As it turned out, the Christendom trilogy served as the last great work of English-Welsh historian and man of letters Christopher Dawson (1889-1970). Sort of. The trilogy derived, originally, from lectures Dawson had delivered while teaching at Harvard University between 1958 and 1962. As desired, the Christendom trilogy would consist of The Formation of Christendom (1967); The Dividing of Christendom (1965); and The Return to Christian Unity. In the broad, each volume represented one of three great periods of the Christian world: the ancient-medieval nexus; the Reformation and Counter Reformation; and the Church in the age of democracy, nationalisms, and ideologies.
Though The Formation of Christendom is technically volume one of Christendom, it came out two years later than volume two, The Dividing of Christendom. The idea to publish the lectures as a trilogy came to Dawson in 1963. His publisher, Frank Sheed, readily agreed. The only question was whether to publish them separately as a three-part work or immediately as a three-volume set. Sheed wanted to get them out as soon as possible, as he hoped the books would serve as the basis of discussions for the Second Vatican Council (1962-1965). . . .

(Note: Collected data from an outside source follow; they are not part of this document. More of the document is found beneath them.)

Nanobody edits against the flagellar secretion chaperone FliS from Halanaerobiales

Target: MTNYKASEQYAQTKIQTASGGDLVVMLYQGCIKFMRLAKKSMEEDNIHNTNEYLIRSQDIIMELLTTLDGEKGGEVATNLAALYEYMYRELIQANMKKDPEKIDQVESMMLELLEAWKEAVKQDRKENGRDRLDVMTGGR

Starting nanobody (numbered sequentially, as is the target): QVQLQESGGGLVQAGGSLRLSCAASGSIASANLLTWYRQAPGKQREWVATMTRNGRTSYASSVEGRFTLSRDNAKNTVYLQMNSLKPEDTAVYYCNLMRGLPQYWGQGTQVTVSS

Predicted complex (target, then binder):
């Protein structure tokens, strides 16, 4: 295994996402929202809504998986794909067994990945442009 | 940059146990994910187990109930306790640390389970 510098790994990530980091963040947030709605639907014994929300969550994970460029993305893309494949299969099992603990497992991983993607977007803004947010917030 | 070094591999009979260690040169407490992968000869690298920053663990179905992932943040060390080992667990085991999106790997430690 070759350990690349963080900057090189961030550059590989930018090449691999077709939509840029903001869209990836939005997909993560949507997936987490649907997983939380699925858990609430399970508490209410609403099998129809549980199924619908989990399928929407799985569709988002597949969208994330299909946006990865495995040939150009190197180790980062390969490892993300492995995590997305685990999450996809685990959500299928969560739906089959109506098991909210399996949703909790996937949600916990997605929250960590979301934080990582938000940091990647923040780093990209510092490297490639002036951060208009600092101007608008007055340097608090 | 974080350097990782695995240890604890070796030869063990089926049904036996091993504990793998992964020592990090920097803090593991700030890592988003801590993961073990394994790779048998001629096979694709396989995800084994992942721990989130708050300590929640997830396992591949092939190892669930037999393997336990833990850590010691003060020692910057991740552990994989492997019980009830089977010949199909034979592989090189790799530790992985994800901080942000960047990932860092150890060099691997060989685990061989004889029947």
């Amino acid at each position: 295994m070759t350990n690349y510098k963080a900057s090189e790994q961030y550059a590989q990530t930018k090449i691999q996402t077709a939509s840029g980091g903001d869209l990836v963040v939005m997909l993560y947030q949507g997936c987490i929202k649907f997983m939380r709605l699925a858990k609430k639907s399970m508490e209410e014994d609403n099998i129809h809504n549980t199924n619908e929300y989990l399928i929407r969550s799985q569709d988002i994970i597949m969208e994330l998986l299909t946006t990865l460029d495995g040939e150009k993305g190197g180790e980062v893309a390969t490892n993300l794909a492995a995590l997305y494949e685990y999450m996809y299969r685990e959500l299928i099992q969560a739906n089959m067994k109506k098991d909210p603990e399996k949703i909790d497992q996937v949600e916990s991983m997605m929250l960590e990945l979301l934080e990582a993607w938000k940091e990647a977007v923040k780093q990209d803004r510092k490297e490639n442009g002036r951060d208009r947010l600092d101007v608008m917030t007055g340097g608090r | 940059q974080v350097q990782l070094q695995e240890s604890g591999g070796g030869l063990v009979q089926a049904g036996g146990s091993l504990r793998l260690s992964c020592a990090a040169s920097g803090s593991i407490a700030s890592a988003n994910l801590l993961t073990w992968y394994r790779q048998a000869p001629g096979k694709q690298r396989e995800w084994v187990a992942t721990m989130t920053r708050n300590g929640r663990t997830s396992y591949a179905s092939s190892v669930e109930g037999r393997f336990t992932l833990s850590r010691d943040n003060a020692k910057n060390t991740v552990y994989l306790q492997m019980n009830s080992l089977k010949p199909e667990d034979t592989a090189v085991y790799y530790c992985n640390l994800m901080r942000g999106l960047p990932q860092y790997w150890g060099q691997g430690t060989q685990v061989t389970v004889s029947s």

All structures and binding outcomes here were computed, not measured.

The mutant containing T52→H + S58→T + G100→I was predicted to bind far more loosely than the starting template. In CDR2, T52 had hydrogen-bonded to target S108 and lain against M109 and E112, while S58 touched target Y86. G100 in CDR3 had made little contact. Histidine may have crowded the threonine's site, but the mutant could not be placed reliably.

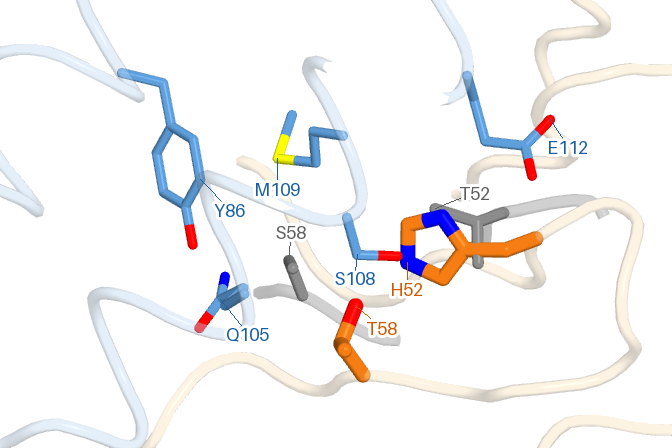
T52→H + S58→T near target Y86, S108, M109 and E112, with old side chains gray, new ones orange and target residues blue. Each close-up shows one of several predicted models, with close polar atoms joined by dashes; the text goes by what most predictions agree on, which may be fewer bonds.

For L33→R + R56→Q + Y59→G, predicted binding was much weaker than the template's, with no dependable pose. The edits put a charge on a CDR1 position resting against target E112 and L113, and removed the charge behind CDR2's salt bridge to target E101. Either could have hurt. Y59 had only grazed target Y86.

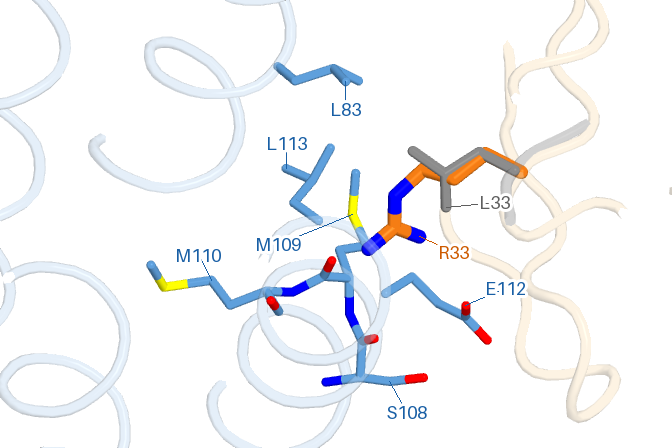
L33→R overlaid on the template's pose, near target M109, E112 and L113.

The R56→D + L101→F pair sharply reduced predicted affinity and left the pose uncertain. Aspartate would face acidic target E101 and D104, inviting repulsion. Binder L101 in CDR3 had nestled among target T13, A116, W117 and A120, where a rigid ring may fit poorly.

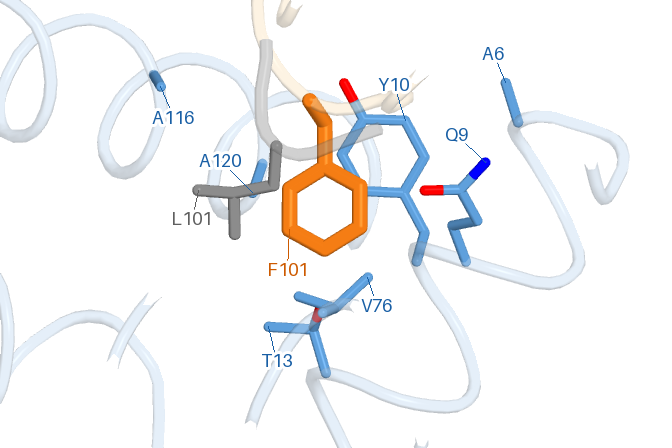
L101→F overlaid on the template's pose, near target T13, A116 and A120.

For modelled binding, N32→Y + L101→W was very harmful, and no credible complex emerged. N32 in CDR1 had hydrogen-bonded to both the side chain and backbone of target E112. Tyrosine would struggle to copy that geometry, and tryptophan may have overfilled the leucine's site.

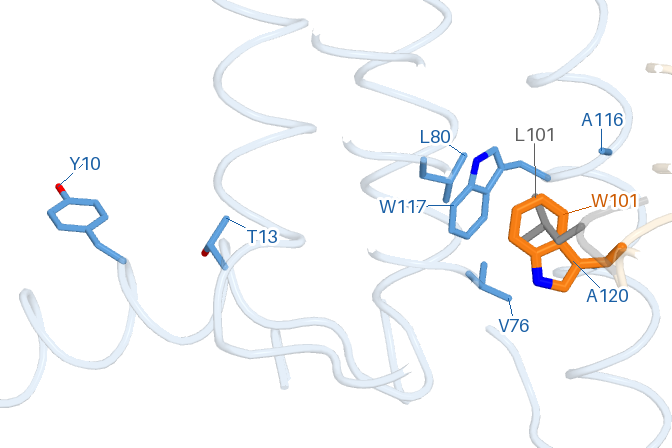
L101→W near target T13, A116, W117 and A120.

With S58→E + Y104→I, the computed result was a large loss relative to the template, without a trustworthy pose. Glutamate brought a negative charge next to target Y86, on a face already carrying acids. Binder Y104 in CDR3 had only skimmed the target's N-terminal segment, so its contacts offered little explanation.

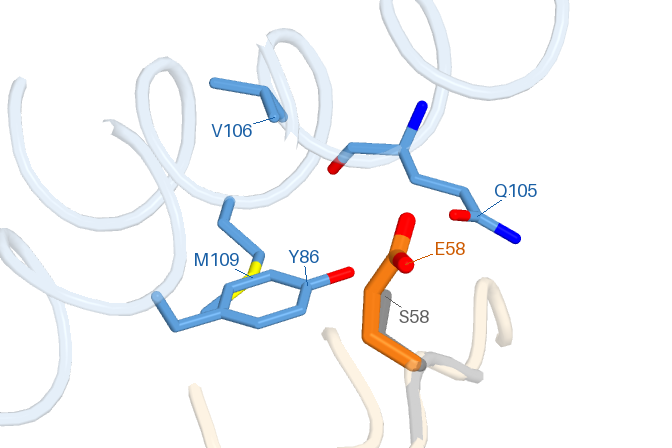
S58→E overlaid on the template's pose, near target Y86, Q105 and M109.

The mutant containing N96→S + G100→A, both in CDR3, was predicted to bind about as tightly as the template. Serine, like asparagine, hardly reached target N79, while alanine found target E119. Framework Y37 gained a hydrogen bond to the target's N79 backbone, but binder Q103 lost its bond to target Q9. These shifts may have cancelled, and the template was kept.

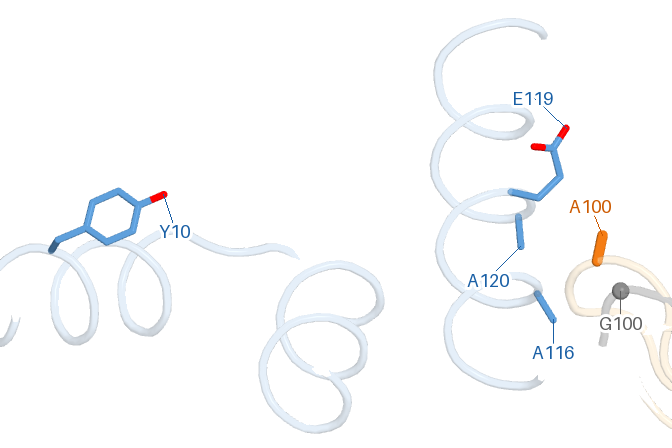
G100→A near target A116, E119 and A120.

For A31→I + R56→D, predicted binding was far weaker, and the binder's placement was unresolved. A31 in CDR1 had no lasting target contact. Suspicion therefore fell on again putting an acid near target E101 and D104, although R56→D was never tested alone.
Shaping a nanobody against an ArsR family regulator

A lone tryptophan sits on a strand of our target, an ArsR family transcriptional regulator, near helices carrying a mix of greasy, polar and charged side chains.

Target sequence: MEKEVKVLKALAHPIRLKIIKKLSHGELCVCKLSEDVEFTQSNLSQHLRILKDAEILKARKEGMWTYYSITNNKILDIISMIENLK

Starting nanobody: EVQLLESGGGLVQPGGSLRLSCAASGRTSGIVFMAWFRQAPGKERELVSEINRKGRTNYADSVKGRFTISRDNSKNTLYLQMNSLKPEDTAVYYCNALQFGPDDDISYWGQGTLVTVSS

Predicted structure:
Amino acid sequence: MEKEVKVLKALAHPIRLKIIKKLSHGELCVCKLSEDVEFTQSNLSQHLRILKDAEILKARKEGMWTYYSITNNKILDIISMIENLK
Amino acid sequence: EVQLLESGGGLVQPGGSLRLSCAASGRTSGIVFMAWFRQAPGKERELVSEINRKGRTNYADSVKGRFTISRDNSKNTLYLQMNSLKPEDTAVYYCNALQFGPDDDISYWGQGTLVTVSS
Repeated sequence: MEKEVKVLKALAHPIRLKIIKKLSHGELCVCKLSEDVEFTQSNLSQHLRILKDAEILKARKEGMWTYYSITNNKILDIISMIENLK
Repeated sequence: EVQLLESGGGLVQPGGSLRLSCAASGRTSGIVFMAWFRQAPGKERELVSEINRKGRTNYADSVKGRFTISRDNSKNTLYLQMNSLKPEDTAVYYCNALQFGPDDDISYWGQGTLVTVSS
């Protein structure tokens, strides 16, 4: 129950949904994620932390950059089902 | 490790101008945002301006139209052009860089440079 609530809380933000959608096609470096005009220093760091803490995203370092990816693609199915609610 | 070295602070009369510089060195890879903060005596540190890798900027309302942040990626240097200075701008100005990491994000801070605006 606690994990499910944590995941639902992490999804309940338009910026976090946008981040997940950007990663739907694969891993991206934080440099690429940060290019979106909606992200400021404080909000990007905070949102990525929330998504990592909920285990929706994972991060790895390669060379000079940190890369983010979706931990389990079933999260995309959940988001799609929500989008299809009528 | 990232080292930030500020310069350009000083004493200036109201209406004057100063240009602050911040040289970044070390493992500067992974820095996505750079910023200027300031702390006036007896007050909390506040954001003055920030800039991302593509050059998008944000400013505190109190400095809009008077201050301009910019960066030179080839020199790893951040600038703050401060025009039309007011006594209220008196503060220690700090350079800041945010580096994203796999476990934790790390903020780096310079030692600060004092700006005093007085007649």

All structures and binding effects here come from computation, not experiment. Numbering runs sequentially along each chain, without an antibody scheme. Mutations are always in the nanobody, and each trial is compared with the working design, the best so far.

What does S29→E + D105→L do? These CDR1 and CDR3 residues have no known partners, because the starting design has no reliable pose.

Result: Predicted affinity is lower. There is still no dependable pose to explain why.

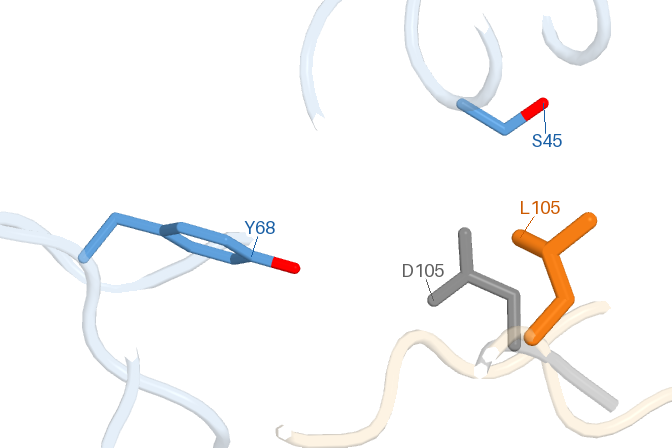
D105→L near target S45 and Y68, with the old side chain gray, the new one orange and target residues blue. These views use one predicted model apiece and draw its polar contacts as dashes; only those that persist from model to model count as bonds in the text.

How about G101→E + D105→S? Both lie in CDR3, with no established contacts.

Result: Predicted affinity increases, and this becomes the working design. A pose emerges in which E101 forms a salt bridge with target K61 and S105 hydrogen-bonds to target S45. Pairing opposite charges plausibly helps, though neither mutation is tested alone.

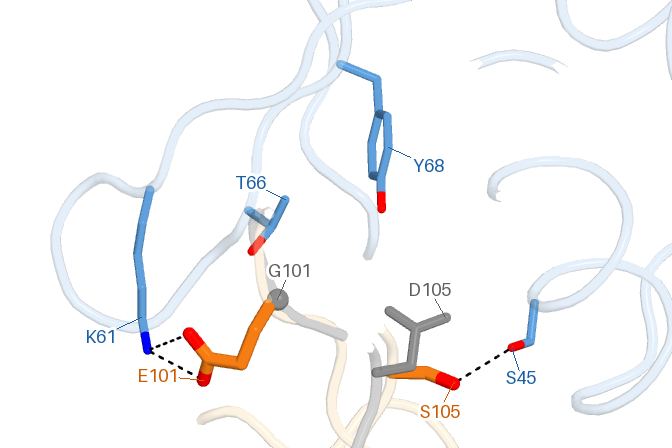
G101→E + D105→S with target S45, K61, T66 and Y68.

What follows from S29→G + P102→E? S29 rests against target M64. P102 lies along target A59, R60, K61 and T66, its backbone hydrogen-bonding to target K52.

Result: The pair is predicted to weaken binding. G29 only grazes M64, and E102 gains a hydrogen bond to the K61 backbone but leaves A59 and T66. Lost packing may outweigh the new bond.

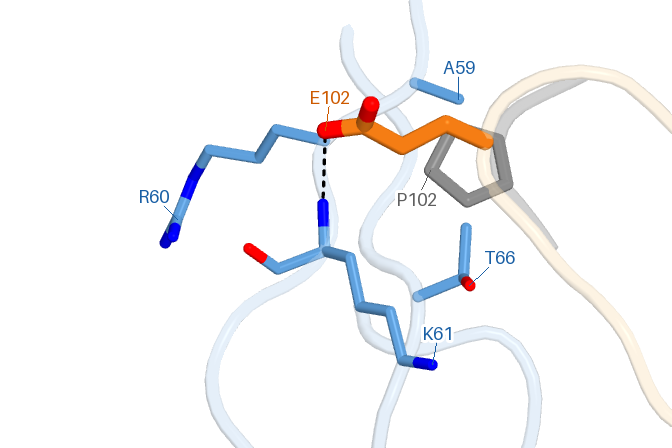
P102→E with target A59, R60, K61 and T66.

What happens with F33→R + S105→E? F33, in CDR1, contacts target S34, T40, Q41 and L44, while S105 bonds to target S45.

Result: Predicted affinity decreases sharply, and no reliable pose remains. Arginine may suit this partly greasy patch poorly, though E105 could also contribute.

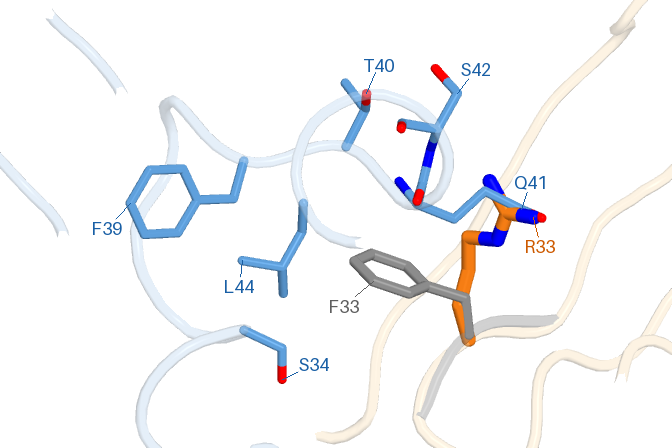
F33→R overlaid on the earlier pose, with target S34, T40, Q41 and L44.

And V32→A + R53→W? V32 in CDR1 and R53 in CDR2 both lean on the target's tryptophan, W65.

If you don't recognize the title of the third book in the trilogy, that's okay: it never has appeared in print:
Unpublished, the only manuscript of the conclusion to the trilogy—badly in need of proof-reading, editing, and organization—resides in the Harvard theological library. Parts of it appeared as articles in various American conservative periodicals in the 1960s. But only very small parts. Someday, perhaps, a publisher might purchase the rights and release it properly. Until then, we must rest content with what Dawson left us.
And Dawson left us a very rich inheritance, indeed.
Perhaps Professor Birzer is the right man for the job of "proof-reading, editing, and organization" the manuscript of The Return to Christian Unity needs--and Ignatius Press the right publisher to "purchase the rights and release it properly"!